:: Records

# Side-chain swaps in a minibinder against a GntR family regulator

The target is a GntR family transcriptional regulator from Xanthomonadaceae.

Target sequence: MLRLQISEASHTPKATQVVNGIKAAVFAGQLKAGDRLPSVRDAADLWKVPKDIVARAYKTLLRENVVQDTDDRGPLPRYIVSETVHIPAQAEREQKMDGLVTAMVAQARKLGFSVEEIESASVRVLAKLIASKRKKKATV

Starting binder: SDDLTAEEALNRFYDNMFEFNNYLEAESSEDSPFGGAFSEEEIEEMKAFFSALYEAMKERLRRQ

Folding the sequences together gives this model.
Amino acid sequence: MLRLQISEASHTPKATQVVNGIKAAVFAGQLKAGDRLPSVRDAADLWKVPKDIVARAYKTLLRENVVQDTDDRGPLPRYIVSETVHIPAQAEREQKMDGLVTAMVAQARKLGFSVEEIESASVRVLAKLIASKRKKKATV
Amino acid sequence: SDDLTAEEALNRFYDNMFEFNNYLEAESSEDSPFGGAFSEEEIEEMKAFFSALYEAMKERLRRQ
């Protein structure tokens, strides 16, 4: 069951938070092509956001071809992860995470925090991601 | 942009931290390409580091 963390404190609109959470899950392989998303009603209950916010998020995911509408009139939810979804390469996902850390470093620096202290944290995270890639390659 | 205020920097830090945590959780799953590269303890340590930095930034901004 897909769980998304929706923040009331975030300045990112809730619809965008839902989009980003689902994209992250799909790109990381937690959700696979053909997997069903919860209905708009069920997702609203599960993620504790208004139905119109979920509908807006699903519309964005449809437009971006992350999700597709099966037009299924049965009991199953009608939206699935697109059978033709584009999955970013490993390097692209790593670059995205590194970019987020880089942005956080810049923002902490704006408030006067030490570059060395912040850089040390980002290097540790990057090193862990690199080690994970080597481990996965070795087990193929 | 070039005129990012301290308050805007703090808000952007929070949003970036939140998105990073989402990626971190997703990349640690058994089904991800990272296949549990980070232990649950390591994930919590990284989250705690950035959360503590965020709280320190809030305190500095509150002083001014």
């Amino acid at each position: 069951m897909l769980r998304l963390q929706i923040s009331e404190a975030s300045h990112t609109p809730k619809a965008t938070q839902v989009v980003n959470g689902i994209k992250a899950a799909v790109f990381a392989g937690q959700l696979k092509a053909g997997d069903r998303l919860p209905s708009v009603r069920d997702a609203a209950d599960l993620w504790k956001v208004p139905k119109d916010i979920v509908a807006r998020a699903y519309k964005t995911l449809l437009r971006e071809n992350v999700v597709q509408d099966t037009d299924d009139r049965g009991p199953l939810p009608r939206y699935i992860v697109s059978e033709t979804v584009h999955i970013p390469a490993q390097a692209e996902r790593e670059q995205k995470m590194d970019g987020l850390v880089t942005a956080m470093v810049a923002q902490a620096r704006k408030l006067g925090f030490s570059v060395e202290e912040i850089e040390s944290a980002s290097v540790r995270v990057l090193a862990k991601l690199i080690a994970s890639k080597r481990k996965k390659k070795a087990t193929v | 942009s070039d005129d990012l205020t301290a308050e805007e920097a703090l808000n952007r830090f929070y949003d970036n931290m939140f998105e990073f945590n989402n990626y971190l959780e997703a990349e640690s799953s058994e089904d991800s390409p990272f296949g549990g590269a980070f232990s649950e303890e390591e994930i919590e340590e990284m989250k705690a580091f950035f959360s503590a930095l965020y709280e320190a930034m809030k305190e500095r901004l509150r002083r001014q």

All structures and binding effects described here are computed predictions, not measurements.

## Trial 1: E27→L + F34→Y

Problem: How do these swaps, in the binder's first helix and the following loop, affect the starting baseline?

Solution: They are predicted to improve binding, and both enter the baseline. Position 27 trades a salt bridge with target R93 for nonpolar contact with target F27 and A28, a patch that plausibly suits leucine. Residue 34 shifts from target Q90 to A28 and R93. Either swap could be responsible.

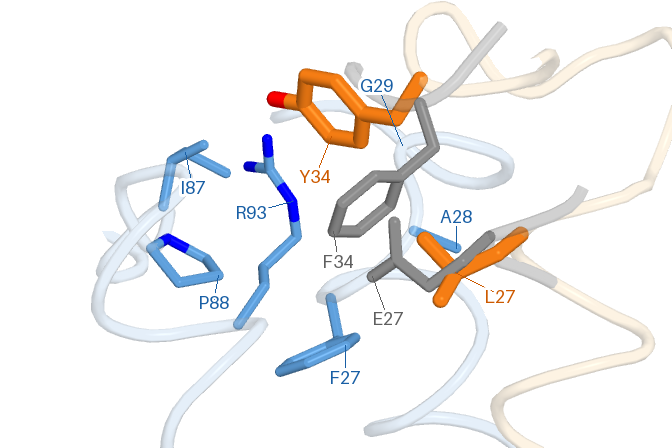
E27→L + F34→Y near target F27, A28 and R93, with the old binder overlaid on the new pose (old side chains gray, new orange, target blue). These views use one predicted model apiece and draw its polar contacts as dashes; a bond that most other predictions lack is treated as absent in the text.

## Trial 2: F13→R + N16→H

::::

*Task details*
Count every line of the records that holds the string "GntR". Write only the total.

*Answer to the exercise*
2